**What to do:**
An exact copy of the entries, with every picture omitted, is what is needed here.

[Extracted data entries]
-=-=-=-=-

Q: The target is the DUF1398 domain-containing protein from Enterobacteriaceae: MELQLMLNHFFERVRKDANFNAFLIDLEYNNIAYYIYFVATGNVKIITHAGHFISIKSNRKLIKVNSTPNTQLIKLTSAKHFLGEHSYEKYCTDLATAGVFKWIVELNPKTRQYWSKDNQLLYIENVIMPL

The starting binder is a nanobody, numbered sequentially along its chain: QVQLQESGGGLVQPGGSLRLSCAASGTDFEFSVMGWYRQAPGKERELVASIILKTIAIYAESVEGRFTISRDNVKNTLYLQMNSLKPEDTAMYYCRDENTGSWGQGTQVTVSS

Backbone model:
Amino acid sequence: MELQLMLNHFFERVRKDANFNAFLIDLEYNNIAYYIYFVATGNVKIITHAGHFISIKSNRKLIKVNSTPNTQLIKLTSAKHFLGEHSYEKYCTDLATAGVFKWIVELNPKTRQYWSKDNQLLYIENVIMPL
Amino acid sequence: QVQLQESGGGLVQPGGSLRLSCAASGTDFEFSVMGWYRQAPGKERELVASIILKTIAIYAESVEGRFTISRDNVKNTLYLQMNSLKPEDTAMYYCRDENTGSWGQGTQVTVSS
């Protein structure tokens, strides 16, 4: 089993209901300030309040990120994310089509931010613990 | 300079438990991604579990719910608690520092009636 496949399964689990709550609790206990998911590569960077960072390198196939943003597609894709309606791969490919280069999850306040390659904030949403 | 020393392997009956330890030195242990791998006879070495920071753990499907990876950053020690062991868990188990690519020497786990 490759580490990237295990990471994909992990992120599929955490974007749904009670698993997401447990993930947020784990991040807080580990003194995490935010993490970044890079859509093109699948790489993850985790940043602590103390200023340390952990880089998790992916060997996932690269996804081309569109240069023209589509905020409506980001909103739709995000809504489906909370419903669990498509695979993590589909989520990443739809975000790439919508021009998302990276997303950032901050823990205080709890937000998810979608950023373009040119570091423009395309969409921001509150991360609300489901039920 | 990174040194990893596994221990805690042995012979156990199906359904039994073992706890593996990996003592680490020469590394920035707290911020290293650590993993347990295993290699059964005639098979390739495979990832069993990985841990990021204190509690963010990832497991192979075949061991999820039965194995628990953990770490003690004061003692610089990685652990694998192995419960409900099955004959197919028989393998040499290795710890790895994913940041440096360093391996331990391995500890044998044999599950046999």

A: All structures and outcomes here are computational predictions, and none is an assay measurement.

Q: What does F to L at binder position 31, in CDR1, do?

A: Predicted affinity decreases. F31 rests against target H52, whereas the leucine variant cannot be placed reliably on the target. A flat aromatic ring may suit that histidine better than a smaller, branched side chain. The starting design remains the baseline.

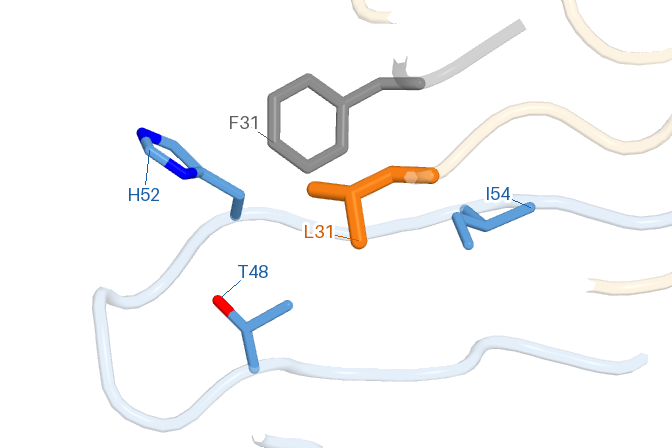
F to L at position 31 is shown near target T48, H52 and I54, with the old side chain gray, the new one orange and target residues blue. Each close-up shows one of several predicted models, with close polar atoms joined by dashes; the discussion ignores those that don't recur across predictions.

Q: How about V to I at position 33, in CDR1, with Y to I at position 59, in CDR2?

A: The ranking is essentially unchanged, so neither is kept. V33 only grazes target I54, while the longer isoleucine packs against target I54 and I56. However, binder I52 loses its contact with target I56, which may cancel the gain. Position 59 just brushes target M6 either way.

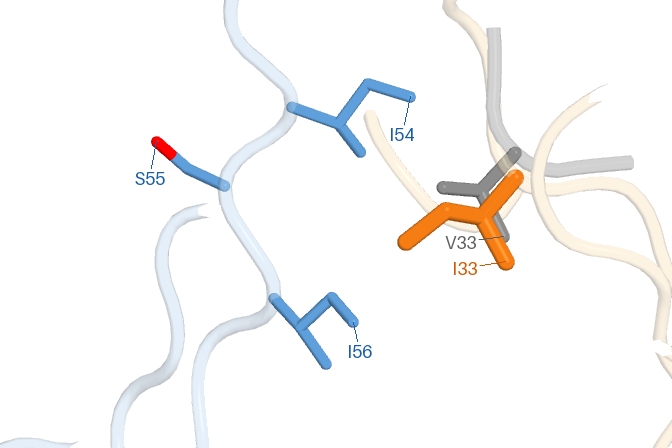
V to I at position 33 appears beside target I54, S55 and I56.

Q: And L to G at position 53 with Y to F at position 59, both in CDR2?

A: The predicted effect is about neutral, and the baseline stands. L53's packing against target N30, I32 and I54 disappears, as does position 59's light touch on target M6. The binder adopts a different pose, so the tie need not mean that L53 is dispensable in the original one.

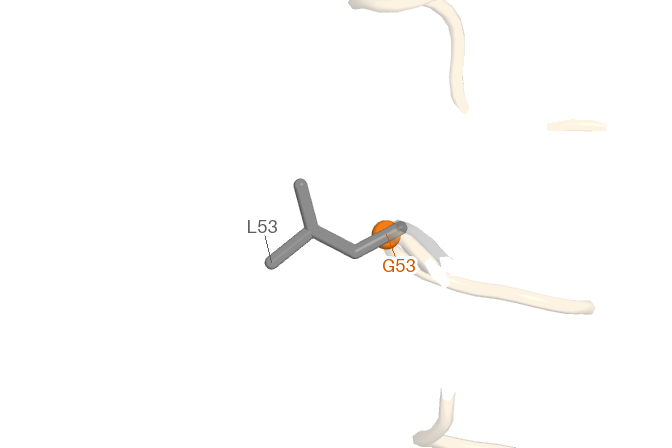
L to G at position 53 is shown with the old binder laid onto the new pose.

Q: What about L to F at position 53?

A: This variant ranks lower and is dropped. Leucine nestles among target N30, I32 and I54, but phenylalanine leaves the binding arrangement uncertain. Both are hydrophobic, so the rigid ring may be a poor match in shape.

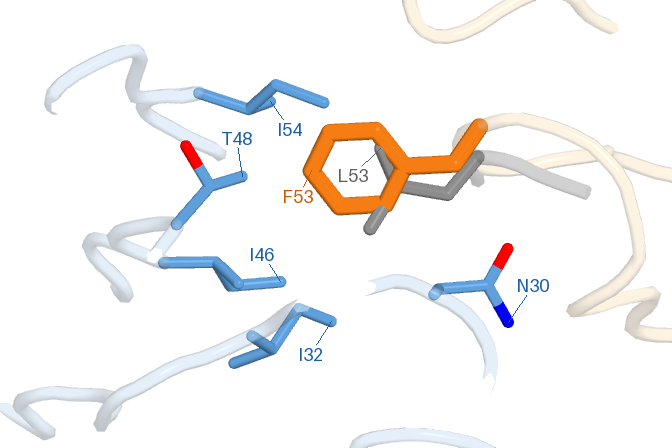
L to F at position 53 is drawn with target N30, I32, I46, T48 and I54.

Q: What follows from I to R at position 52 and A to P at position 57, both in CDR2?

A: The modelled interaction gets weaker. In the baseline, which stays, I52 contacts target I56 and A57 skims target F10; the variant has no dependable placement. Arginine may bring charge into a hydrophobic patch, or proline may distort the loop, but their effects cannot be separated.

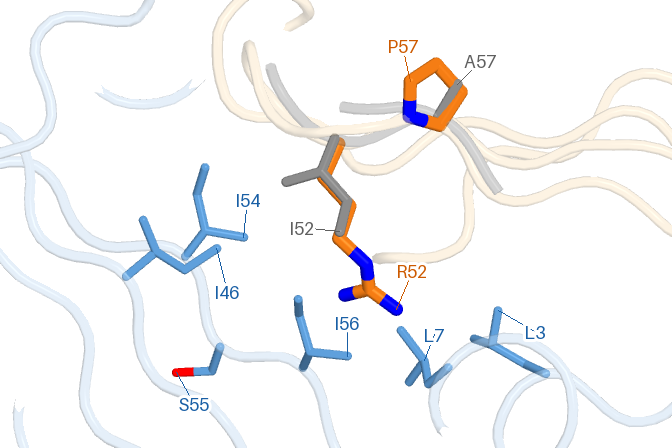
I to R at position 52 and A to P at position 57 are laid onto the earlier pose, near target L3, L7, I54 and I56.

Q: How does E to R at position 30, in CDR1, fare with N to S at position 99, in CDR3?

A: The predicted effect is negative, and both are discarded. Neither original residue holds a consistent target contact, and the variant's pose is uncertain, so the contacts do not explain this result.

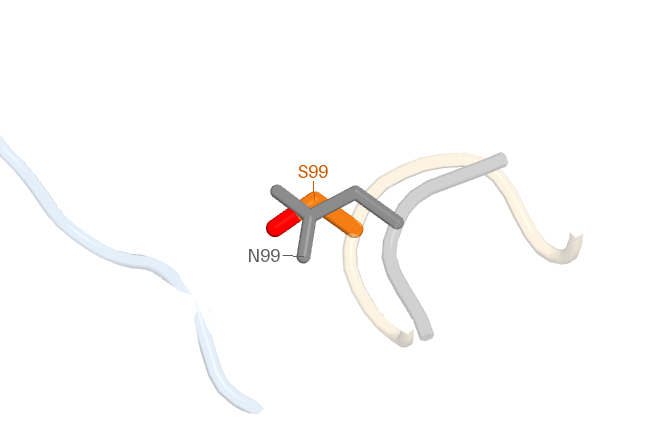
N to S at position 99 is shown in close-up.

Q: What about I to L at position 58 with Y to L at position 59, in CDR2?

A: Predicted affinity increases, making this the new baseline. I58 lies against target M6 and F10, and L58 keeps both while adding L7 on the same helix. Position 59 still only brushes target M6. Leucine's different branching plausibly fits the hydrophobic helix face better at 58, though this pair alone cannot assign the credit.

-=-=-=-=-

**Written solution:**
Q: The target is the DUF1398 domain-containing protein from Enterobacteriaceae: MELQLMLNHFFERVRKDANFNAFLIDLEYNNIAYYIYFVATGNVKIITHAGHFISIKSNRKLIKVNSTPNTQLIKLTSAKHFLGEHSYEKYCTDLATAGVFKWIVELNPKTRQYWSKDNQLLYIENVIMPL

The starting binder is a nanobody, numbered sequentially along its chain: QVQLQESGGGLVQPGGSLRLSCAASGTDFEFSVMGWYRQAPGKERELVASIILKTIAIYAESVEGRFTISRDNVKNTLYLQMNSLKPEDTAMYYCRDENTGSWGQGTQVTVSS

Backbone model:
Amino acid sequence: MELQLMLNHFFERVRKDANFNAFLIDLEYNNIAYYIYFVATGNVKIITHAGHFISIKSNRKLIKVNSTPNTQLIKLTSAKHFLGEHSYEKYCTDLATAGVFKWIVELNPKTRQYWSKDNQLLYIENVIMPL
Amino acid sequence: QVQLQESGGGLVQPGGSLRLSCAASGTDFEFSVMGWYRQAPGKERELVASIILKTIAIYAESVEGRFTISRDNVKNTLYLQMNSLKPEDTAMYYCRDENTGSWGQGTQVTVSS
């Protein structure tokens, strides 16, 4: 089993209901300030309040990120994310089509931010613990 | 300079438990991604579990719910608690520092009636 496949399964689990709550609790206990998911590569960077960072390198196939943003597609894709309606791969490919280069999850306040390659904030949403 | 020393392997009956330890030195242990791998006879070495920071753990499907990876950053020690062991868990188990690519020497786990 490759580490990237295990990471994909992990992120599929955490974007749904009670698993997401447990993930947020784990991040807080580990003194995490935010993490970044890079859509093109699948790489993850985790940043602590103390200023340390952990880089998790992916060997996932690269996804081309569109240069023209589509905020409506980001909103739709995000809504489906909370419903669990498509695979993590589909989520990443739809975000790439919508021009998302990276997303950032901050823990205080709890937000998810979608950023373009040119570091423009395309969409921001509150991360609300489901039920 | 990174040194990893596994221990805690042995012979156990199906359904039994073992706890593996990996003592680490020469590394920035707290911020290293650590993993347990295993290699059964005639098979390739495979990832069993990985841990990021204190509690963010990832497991192979075949061991999820039965194995628990953990770490003690004061003692610089990685652990694998192995419960409900099955004959197919028989393998040499290795710890790895994913940041440096360093391996331990391995500890044998044999599950046999």

A: All structures and outcomes here are computational predictions, and none is an assay measurement.

Q: What does F to L at binder position 31, in CDR1, do?

A: Predicted affinity decreases. F31 rests against target H52, whereas the leucine variant cannot be placed reliably on the target. A flat aromatic ring may suit that histidine better than a smaller, branched side chain. The starting design remains the baseline.

F to L at position 31 is shown near target T48, H52 and I54, with the old side chain gray, the new one orange and target residues blue. Each close-up shows one of several predicted models, with close polar atoms joined by dashes; the discussion ignores those that don't recur across predictions.

Q: How about V to I at position 33, in CDR1, with Y to I at position 59, in CDR2?

A: The ranking is essentially unchanged, so neither is kept. V33 only grazes target I54, while the longer isoleucine packs against target I54 and I56. However, binder I52 loses its contact with target I56, which may cancel the gain. Position 59 just brushes target M6 either way.

V to I at position 33 appears beside target I54, S55 and I56.

Q: And L to G at position 53 with Y to F at position 59, both in CDR2?

A: The predicted effect is about neutral, and the baseline stands. L53's packing against target N30, I32 and I54 disappears, as does position 59's light touch on target M6. The binder adopts a different pose, so the tie need not mean that L53 is dispensable in the original one.

L to G at position 53 is shown with the old binder laid onto the new pose.

Q: What about L to F at position 53?

A: This variant ranks lower and is dropped. Leucine nestles among target N30, I32 and I54, but phenylalanine leaves the binding arrangement uncertain. Both are hydrophobic, so the rigid ring may be a poor match in shape.

L to F at position 53 is drawn with target N30, I32, I46, T48 and I54.

Q: What follows from I to R at position 52 and A to P at position 57, both in CDR2?

A: The modelled interaction gets weaker. In the baseline, which stays, I52 contacts target I56 and A57 skims target F10; the variant has no dependable placement. Arginine may bring charge into a hydrophobic patch, or proline may distort the loop, but their effects cannot be separated.

I to R at position 52 and A to P at position 57 are laid onto the earlier pose, near target L3, L7, I54 and I56.

Q: How does E to R at position 30, in CDR1, fare with N to S at position 99, in CDR3?

A: The predicted effect is negative, and both are discarded. Neither original residue holds a consistent target contact, and the variant's pose is uncertain, so the contacts do not explain this result.

N to S at position 99 is shown in close-up.

Q: What about I to L at position 58 with Y to L at position 59, in CDR2?

A: Predicted affinity increases, making this the new baseline. I58 lies against target M6 and F10, and L58 keeps both while adding L7 on the same helix. Position 59 still only brushes target M6. Leucine's different branching plausibly fits the hydrophobic helix face better at 58, though this pair alone cannot assign the credit.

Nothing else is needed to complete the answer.